There is a sad but interesting point here. Evolving gender roles and opportunities have allowed more and more women to progress in careers that they may not be willing to give up right away to start a family. They have also allowed men to express their desire for fatherhood more openly. While that may seem like progress, where women used to be forced to follow husbands pursuing careers, they are still facing opposition to living the lives they want from husbands who are willing to coerce them into having children to fulfill their own desires.

It's great and all that men are coming around to the idea of fatherhood and that they don't have to be alienated from their feelings when it comes to wanting children. But women should also be allowed to be true to themselves, whether or not their visions for their futures include children. They shouldn't be ridiculed or looked down upon for not fitting into other people's expectations. All in all, women still lose.

I guess this whole motherhood/children thing has been on my mind lately because of the unsettling trend among girls I went to high school with of getting pregnant and married before they turn 23.

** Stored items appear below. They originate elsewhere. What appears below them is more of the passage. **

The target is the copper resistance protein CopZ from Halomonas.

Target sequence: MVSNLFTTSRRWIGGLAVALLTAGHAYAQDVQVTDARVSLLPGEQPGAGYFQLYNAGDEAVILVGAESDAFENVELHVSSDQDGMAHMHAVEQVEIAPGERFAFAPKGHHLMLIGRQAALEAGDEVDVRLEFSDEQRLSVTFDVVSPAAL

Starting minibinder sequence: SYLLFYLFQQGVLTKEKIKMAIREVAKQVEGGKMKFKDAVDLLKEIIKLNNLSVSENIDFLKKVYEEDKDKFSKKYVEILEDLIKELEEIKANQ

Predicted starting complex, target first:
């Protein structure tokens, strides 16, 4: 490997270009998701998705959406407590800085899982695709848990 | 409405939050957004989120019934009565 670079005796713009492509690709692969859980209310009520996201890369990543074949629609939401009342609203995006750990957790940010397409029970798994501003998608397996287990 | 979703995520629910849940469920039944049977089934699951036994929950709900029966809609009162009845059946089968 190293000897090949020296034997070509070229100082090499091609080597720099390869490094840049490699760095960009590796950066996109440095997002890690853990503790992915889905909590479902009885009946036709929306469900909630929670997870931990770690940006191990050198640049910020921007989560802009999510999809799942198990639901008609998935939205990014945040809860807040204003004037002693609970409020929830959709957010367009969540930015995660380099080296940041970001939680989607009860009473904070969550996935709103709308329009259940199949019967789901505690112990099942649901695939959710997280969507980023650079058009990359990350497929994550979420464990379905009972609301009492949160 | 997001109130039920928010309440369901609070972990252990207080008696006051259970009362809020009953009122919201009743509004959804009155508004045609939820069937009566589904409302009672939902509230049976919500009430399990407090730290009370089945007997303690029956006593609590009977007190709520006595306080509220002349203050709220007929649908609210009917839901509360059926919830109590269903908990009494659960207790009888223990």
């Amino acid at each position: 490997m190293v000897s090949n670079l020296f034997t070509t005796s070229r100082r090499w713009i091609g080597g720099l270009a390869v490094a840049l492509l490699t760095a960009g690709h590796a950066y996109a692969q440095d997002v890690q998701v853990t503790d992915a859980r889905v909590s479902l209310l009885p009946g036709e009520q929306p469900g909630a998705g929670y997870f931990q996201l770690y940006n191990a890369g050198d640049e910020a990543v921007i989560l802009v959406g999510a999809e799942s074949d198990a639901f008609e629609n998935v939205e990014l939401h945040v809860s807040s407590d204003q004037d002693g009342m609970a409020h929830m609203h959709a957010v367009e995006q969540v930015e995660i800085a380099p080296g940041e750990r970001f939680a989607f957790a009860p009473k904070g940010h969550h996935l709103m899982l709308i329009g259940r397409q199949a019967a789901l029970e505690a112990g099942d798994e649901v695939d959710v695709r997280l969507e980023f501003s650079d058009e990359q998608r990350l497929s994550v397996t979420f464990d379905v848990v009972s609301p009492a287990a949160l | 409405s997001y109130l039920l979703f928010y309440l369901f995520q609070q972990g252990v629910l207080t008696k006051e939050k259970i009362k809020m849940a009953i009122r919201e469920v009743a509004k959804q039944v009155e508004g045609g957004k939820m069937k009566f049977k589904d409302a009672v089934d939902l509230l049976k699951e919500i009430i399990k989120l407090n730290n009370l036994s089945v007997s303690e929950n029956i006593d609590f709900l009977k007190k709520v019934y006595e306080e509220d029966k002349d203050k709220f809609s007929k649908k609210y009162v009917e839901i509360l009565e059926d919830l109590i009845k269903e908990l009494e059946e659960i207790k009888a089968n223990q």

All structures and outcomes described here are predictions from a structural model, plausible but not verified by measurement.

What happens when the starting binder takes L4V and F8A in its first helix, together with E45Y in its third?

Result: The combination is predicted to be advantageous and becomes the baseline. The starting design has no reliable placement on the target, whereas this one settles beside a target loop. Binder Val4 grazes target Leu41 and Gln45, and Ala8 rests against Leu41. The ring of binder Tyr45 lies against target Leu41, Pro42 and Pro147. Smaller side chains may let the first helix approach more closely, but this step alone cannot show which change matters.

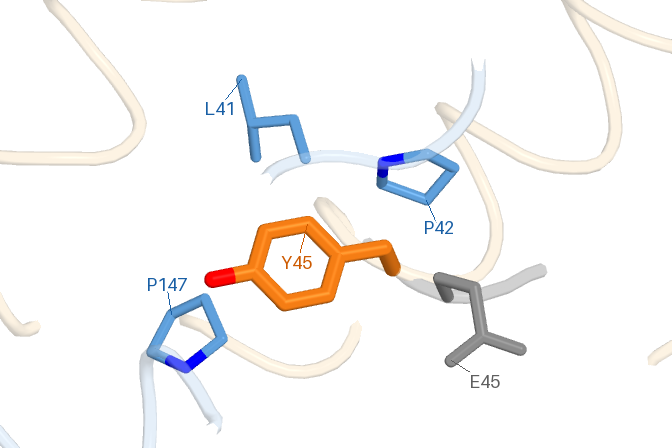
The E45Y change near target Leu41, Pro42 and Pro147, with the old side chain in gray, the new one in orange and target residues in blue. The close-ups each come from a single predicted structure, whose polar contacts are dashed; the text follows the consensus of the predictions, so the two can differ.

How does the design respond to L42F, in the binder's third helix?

I'm relatively young, but I have known for most of my life, with much certainty, that I will never be a mother. Children tire me. I have never been able to stomach babysitting for more than a few hours at a stretch. Holding babies makes me anxious, and I have several memories of being a child and family members practically forcing me to hold a baby, a new member of the family, because why shouldn't I want to hold a cute little baby? The thought of being responsible for a human being, emotionally, financially, what have you, terrifies me.

When I've expressed these feelings to various people, generally my family, it has been said that I will change my mind once I grow older. You know, right about the time that this society will start expecting me to pop out some babies and fulfill my womanly duty of self-imposed motherhood.

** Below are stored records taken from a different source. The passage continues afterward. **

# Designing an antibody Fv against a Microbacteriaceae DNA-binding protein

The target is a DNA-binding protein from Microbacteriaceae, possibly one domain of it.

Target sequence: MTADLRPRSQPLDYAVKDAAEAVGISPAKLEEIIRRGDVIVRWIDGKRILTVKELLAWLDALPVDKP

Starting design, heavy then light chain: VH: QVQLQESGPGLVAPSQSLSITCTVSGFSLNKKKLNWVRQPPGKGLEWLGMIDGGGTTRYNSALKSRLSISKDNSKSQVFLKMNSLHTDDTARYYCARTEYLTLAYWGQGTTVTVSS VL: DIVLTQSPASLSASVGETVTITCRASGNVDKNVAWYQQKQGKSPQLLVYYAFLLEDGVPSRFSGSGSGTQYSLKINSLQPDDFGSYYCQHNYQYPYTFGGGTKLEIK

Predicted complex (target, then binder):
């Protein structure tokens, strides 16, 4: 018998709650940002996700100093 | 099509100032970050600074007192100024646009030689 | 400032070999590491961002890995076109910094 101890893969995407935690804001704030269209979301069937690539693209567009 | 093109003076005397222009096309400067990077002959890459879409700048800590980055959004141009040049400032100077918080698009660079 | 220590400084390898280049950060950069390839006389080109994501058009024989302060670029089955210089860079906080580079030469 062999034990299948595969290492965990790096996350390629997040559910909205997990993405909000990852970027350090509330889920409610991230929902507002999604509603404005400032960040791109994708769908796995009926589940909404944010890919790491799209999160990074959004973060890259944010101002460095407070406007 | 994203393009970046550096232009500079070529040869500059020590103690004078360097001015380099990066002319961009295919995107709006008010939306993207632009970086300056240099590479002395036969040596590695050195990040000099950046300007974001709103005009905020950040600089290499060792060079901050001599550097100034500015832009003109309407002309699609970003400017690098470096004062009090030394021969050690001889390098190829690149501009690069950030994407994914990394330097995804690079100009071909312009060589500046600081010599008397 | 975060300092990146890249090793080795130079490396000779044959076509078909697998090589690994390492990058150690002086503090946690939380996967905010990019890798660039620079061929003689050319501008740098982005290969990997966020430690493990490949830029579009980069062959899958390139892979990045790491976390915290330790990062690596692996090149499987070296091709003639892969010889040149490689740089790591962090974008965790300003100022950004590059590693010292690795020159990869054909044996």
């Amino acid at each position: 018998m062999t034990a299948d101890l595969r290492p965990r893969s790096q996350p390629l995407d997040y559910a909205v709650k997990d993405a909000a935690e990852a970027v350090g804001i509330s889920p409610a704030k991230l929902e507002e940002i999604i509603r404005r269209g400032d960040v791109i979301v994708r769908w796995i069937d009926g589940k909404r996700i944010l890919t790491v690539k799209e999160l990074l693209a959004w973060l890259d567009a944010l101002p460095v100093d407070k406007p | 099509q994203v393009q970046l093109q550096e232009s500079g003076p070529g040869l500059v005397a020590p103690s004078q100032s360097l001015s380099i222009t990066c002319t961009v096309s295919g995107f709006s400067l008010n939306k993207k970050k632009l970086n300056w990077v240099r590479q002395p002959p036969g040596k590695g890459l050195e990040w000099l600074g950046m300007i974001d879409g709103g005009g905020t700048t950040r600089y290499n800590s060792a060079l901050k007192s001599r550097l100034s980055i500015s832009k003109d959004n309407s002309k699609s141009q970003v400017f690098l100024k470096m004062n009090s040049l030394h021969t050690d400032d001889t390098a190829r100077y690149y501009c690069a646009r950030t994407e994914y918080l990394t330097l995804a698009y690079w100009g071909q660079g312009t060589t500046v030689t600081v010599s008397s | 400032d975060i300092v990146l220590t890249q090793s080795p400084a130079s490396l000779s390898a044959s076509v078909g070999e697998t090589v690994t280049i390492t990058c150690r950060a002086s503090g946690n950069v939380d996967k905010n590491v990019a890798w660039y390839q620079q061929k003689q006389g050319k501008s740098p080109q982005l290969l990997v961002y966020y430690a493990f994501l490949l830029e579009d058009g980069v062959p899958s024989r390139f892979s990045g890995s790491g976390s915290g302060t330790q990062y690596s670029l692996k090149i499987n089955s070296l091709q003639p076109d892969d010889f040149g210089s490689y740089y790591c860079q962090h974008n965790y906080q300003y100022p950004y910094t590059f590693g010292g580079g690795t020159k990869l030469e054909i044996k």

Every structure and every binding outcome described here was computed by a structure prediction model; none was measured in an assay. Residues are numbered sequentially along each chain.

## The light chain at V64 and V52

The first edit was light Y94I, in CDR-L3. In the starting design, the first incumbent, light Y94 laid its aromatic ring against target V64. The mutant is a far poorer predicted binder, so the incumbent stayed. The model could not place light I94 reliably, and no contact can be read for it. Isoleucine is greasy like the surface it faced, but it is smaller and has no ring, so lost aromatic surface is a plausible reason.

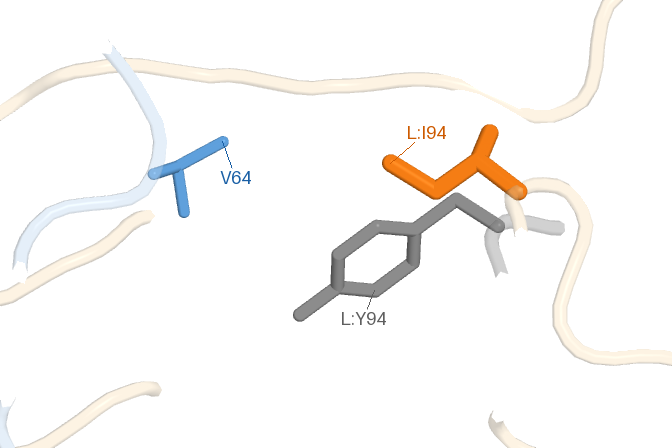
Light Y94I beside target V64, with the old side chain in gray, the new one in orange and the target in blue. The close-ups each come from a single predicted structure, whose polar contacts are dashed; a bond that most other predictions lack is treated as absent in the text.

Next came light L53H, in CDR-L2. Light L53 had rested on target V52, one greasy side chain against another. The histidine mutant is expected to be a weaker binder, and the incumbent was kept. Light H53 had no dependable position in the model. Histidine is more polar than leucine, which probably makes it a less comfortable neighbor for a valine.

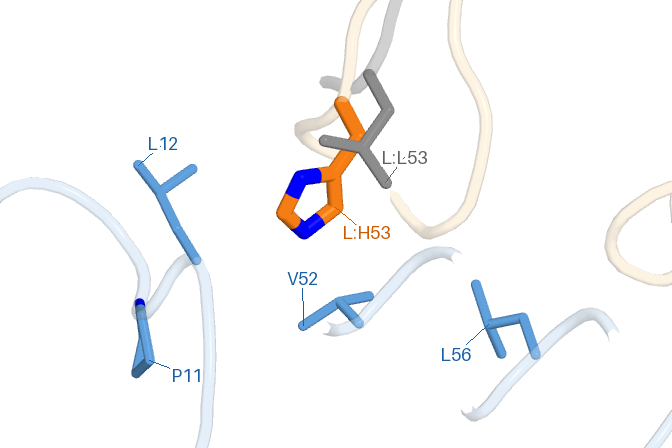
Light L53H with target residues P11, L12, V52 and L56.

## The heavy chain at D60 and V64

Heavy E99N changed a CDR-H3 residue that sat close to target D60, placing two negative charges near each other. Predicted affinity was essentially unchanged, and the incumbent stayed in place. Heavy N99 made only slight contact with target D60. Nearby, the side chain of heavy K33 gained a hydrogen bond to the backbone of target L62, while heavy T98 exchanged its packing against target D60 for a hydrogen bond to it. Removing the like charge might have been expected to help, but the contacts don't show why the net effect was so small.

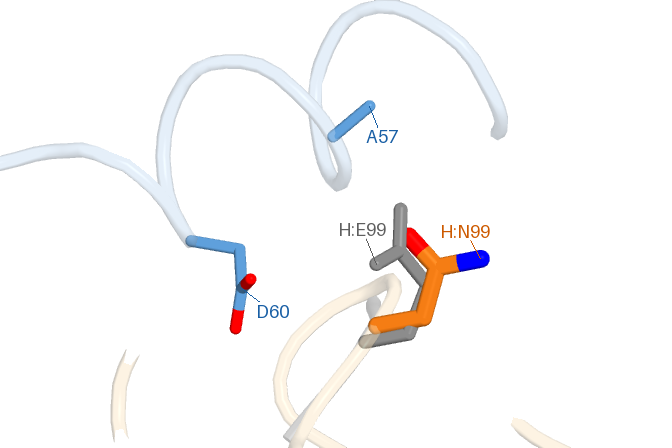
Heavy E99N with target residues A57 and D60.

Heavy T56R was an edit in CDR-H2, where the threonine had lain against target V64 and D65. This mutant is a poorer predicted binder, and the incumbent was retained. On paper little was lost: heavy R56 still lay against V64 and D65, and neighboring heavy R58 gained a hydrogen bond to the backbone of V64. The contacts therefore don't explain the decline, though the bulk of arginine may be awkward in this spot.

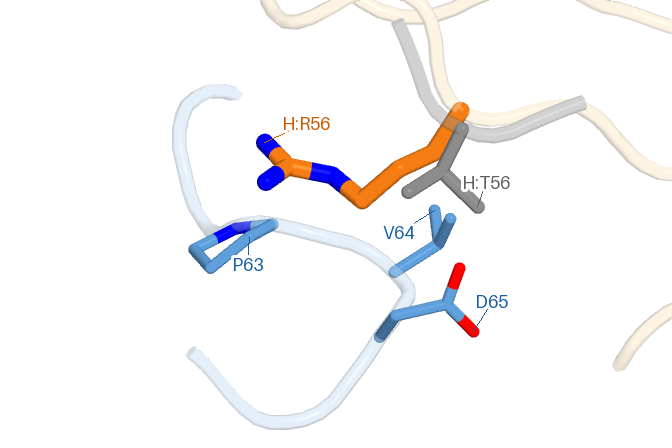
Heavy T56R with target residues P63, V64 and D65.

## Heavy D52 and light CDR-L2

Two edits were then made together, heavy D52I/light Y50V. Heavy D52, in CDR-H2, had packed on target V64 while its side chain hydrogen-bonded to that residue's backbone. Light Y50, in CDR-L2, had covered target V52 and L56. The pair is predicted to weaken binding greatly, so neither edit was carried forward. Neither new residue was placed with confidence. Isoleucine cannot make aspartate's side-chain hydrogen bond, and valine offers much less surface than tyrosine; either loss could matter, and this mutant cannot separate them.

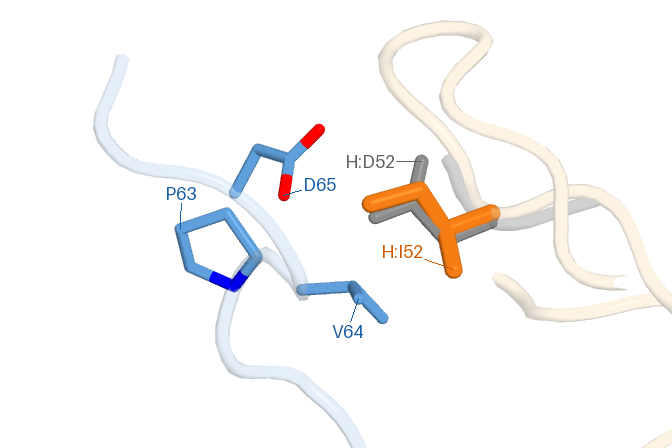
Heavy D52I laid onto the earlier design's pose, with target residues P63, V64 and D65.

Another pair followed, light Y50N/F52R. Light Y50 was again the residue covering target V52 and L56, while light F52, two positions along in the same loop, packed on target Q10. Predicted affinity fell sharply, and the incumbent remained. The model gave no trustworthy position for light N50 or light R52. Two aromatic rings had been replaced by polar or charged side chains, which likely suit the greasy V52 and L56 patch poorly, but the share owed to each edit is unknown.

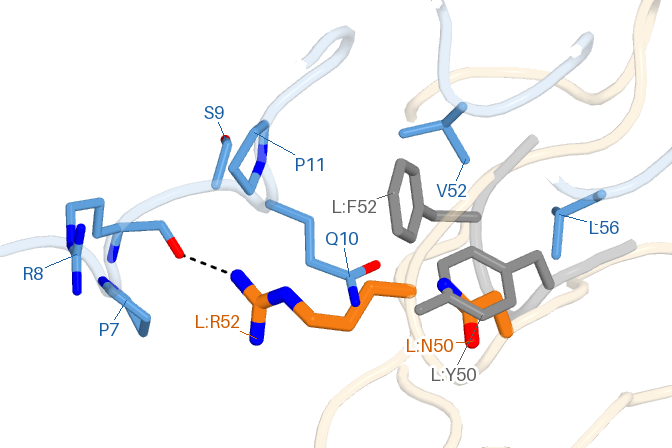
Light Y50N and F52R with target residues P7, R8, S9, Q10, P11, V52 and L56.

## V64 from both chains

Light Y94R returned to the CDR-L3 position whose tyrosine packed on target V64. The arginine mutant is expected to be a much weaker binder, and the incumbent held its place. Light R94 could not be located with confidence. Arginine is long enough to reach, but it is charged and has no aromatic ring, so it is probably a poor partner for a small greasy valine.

Not to mention my type 1 Diabetes and the difficulties of managing the disease with another human growing inside me and the potential complications that could arise from that. Not to mention the obvious idea that me parenting a child that I did not want to be a parent to is the ultimate form of unfairness. Not to mention that with those things taken into consideration, I might sound like a good person who has made the right choice when it comes to bearing children.

But that's not what people will see when they look at me in a few years and ask if I have children. Or if I want them. All they'll see is the word "Selfish" stamped across my forehead. Unfortunately, as long as women continue to be necessary for creating babies and as long as we live in a society that believes that arbitrary expectations are more important than the desires of individual women, it's a brand that many of us will not be able to escape.